WHAT YOU NEED TO DO.
Please keep the images out and set down the data exactly as given.

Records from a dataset
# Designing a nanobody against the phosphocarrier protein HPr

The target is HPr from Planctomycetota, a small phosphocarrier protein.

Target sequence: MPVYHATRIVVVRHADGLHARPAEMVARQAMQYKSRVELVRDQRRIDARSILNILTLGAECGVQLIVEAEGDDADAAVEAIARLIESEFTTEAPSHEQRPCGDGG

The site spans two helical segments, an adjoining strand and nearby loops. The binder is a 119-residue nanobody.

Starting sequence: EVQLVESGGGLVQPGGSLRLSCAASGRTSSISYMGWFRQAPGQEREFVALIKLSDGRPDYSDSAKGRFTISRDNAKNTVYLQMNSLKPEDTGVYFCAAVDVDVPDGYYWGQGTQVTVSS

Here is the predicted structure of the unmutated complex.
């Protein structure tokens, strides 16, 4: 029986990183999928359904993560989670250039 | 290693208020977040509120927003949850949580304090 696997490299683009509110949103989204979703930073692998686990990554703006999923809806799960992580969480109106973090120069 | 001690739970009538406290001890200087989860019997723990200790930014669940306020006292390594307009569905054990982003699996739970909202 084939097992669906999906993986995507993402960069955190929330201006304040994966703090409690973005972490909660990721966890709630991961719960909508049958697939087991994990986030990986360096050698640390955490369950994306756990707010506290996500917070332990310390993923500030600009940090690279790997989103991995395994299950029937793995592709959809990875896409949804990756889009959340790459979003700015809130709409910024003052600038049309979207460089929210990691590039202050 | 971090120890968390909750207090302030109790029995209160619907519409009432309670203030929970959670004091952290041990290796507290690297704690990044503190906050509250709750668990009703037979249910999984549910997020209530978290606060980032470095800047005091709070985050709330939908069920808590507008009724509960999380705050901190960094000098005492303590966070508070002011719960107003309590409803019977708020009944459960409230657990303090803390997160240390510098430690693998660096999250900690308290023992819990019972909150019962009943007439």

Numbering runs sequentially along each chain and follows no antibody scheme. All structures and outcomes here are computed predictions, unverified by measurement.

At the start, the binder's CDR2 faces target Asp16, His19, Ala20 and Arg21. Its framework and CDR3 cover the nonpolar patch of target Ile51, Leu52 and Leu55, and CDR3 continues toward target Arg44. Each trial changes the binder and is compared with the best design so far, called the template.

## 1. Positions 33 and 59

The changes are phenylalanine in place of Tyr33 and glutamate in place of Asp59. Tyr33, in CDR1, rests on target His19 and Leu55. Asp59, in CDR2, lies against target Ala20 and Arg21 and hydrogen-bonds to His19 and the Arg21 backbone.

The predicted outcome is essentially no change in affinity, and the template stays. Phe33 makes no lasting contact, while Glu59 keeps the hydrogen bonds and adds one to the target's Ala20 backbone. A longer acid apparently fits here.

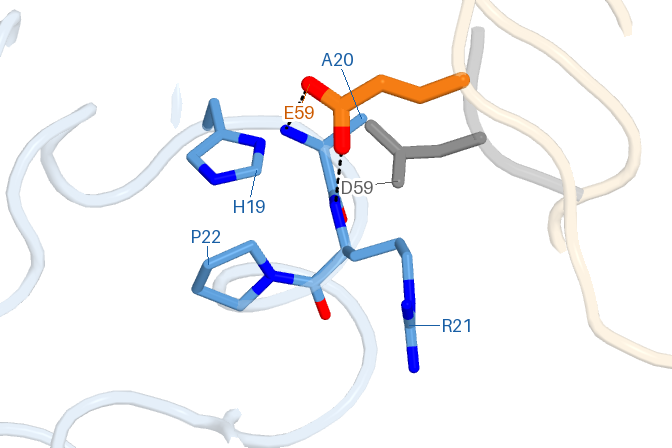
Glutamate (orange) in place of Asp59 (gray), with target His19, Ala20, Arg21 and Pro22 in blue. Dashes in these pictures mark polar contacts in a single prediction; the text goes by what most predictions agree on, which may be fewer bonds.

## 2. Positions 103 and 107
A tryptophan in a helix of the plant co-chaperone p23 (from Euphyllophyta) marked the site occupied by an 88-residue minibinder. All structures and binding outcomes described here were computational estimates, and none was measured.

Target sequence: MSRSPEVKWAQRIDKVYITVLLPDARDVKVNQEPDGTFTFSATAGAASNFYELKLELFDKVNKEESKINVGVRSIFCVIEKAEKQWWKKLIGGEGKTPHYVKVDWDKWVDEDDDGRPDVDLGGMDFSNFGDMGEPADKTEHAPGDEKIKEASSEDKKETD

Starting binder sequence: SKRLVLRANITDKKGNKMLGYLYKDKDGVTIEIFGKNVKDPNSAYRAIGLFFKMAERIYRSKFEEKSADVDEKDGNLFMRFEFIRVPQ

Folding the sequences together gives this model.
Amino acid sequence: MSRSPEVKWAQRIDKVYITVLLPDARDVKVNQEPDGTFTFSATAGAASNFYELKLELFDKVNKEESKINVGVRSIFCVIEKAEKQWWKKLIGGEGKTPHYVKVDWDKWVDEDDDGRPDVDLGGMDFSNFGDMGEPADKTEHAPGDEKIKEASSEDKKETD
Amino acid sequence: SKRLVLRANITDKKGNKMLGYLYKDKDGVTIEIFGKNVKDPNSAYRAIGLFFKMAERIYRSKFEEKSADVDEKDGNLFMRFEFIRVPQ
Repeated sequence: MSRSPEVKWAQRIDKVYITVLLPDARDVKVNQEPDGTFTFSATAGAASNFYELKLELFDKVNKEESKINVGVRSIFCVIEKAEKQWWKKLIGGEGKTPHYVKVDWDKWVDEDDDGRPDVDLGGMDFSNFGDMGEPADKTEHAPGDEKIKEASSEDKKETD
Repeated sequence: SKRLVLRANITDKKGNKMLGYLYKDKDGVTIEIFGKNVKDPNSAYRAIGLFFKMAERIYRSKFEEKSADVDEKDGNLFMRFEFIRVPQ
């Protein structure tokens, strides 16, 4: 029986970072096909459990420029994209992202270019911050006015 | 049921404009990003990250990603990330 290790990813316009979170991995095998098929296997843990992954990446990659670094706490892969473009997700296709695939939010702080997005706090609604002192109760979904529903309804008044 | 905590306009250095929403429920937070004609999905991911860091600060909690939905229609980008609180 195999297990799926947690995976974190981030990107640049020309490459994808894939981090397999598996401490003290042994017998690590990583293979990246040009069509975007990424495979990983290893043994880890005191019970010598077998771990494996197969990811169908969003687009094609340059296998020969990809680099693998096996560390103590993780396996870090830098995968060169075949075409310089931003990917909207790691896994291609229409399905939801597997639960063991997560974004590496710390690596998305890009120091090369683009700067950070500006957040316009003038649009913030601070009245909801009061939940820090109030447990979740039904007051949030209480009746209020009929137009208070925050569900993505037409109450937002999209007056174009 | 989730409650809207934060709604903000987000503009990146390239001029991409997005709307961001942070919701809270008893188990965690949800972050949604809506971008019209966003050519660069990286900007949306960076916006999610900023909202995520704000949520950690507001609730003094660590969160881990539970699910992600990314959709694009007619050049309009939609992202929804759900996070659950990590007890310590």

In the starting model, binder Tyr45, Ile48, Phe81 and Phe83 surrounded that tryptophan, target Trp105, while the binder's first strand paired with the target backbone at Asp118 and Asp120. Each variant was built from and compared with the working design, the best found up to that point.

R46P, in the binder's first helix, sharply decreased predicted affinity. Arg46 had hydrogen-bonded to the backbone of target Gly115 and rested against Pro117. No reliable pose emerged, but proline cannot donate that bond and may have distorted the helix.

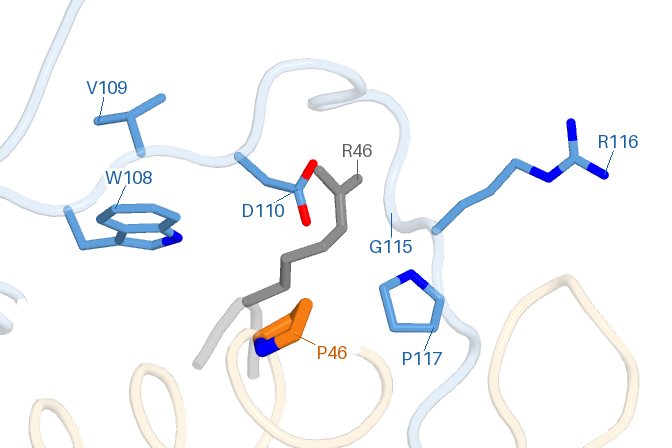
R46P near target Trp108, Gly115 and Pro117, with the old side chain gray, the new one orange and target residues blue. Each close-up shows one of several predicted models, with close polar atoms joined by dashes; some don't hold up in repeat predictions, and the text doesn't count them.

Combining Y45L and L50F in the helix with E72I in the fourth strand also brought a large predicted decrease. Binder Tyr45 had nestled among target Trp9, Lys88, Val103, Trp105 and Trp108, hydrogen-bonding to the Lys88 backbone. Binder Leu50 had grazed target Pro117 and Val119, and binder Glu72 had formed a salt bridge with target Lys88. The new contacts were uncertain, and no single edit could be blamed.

RESULT OF THE EXERCISE.
# Designing a nanobody against the phosphocarrier protein HPr

The target is HPr from Planctomycetota, a small phosphocarrier protein.

Target sequence: MPVYHATRIVVVRHADGLHARPAEMVARQAMQYKSRVELVRDQRRIDARSILNILTLGAECGVQLIVEAEGDDADAAVEAIARLIESEFTTEAPSHEQRPCGDGG

The site spans two helical segments, an adjoining strand and nearby loops. The binder is a 119-residue nanobody.

Starting sequence: EVQLVESGGGLVQPGGSLRLSCAASGRTSSISYMGWFRQAPGQEREFVALIKLSDGRPDYSDSAKGRFTISRDNAKNTVYLQMNSLKPEDTGVYFCAAVDVDVPDGYYWGQGTQVTVSS

Here is the predicted structure of the unmutated complex.
């Protein structure tokens, strides 16, 4: 029986990183999928359904993560989670250039 | 290693208020977040509120927003949850949580304090 696997490299683009509110949103989204979703930073692998686990990554703006999923809806799960992580969480109106973090120069 | 001690739970009538406290001890200087989860019997723990200790930014669940306020006292390594307009569905054990982003699996739970909202 084939097992669906999906993986995507993402960069955190929330201006304040994966703090409690973005972490909660990721966890709630991961719960909508049958697939087991994990986030990986360096050698640390955490369950994306756990707010506290996500917070332990310390993923500030600009940090690279790997989103991995395994299950029937793995592709959809990875896409949804990756889009959340790459979003700015809130709409910024003052600038049309979207460089929210990691590039202050 | 971090120890968390909750207090302030109790029995209160619907519409009432309670203030929970959670004091952290041990290796507290690297704690990044503190906050509250709750668990009703037979249910999984549910997020209530978290606060980032470095800047005091709070985050709330939908069920808590507008009724509960999380705050901190960094000098005492303590966070508070002011719960107003309590409803019977708020009944459960409230657990303090803390997160240390510098430690693998660096999250900690308290023992819990019972909150019962009943007439």

Numbering runs sequentially along each chain and follows no antibody scheme. All structures and outcomes here are computed predictions, unverified by measurement.

At the start, the binder's CDR2 faces target Asp16, His19, Ala20 and Arg21. Its framework and CDR3 cover the nonpolar patch of target Ile51, Leu52 and Leu55, and CDR3 continues toward target Arg44. Each trial changes the binder and is compared with the best design so far, called the template.

## 1. Positions 33 and 59

The changes are phenylalanine in place of Tyr33 and glutamate in place of Asp59. Tyr33, in CDR1, rests on target His19 and Leu55. Asp59, in CDR2, lies against target Ala20 and Arg21 and hydrogen-bonds to His19 and the Arg21 backbone.

The predicted outcome is essentially no change in affinity, and the template stays. Phe33 makes no lasting contact, while Glu59 keeps the hydrogen bonds and adds one to the target's Ala20 backbone. A longer acid apparently fits here.

Glutamate (orange) in place of Asp59 (gray), with target His19, Ala20, Arg21 and Pro22 in blue. Dashes in these pictures mark polar contacts in a single prediction; the text goes by what most predictions agree on, which may be fewer bonds.

## 2. Positions 103 and 107
A tryptophan in a helix of the plant co-chaperone p23 (from Euphyllophyta) marked the site occupied by an 88-residue minibinder. All structures and binding outcomes described here were computational estimates, and none was measured.

Target sequence: MSRSPEVKWAQRIDKVYITVLLPDARDVKVNQEPDGTFTFSATAGAASNFYELKLELFDKVNKEESKINVGVRSIFCVIEKAEKQWWKKLIGGEGKTPHYVKVDWDKWVDEDDDGRPDVDLGGMDFSNFGDMGEPADKTEHAPGDEKIKEASSEDKKETD

Starting binder sequence: SKRLVLRANITDKKGNKMLGYLYKDKDGVTIEIFGKNVKDPNSAYRAIGLFFKMAERIYRSKFEEKSADVDEKDGNLFMRFEFIRVPQ

Folding the sequences together gives this model.
Amino acid sequence: MSRSPEVKWAQRIDKVYITVLLPDARDVKVNQEPDGTFTFSATAGAASNFYELKLELFDKVNKEESKINVGVRSIFCVIEKAEKQWWKKLIGGEGKTPHYVKVDWDKWVDEDDDGRPDVDLGGMDFSNFGDMGEPADKTEHAPGDEKIKEASSEDKKETD
Amino acid sequence: SKRLVLRANITDKKGNKMLGYLYKDKDGVTIEIFGKNVKDPNSAYRAIGLFFKMAERIYRSKFEEKSADVDEKDGNLFMRFEFIRVPQ
Repeated sequence: MSRSPEVKWAQRIDKVYITVLLPDARDVKVNQEPDGTFTFSATAGAASNFYELKLELFDKVNKEESKINVGVRSIFCVIEKAEKQWWKKLIGGEGKTPHYVKVDWDKWVDEDDDGRPDVDLGGMDFSNFGDMGEPADKTEHAPGDEKIKEASSEDKKETD
Repeated sequence: SKRLVLRANITDKKGNKMLGYLYKDKDGVTIEIFGKNVKDPNSAYRAIGLFFKMAERIYRSKFEEKSADVDEKDGNLFMRFEFIRVPQ
């Protein structure tokens, strides 16, 4: 029986970072096909459990420029994209992202270019911050006015 | 049921404009990003990250990603990330 290790990813316009979170991995095998098929296997843990992954990446990659670094706490892969473009997700296709695939939010702080997005706090609604002192109760979904529903309804008044 | 905590306009250095929403429920937070004609999905991911860091600060909690939905229609980008609180 195999297990799926947690995976974190981030990107640049020309490459994808894939981090397999598996401490003290042994017998690590990583293979990246040009069509975007990424495979990983290893043994880890005191019970010598077998771990494996197969990811169908969003687009094609340059296998020969990809680099693998096996560390103590993780396996870090830098995968060169075949075409310089931003990917909207790691896994291609229409399905939801597997639960063991997560974004590496710390690596998305890009120091090369683009700067950070500006957040316009003038649009913030601070009245909801009061939940820090109030447990979740039904007051949030209480009746209020009929137009208070925050569900993505037409109450937002999209007056174009 | 989730409650809207934060709604903000987000503009990146390239001029991409997005709307961001942070919701809270008893188990965690949800972050949604809506971008019209966003050519660069990286900007949306960076916006999610900023909202995520704000949520950690507001609730003094660590969160881990539970699910992600990314959709694009007619050049309009939609992202929804759900996070659950990590007890310590």

In the starting model, binder Tyr45, Ile48, Phe81 and Phe83 surrounded that tryptophan, target Trp105, while the binder's first strand paired with the target backbone at Asp118 and Asp120. Each variant was built from and compared with the working design, the best found up to that point.

R46P, in the binder's first helix, sharply decreased predicted affinity. Arg46 had hydrogen-bonded to the backbone of target Gly115 and rested against Pro117. No reliable pose emerged, but proline cannot donate that bond and may have distorted the helix.

R46P near target Trp108, Gly115 and Pro117, with the old side chain gray, the new one orange and target residues blue. Each close-up shows one of several predicted models, with close polar atoms joined by dashes; some don't hold up in repeat predictions, and the text doesn't count them.

Combining Y45L and L50F in the helix with E72I in the fourth strand also brought a large predicted decrease. Binder Tyr45 had nestled among target Trp9, Lys88, Val103, Trp105 and Trp108, hydrogen-bonding to the Lys88 backbone. Binder Leu50 had grazed target Pro117 and Val119, and binder Glu72 had formed a salt bridge with target Lys88. The new contacts were uncertain, and no single edit could be blamed.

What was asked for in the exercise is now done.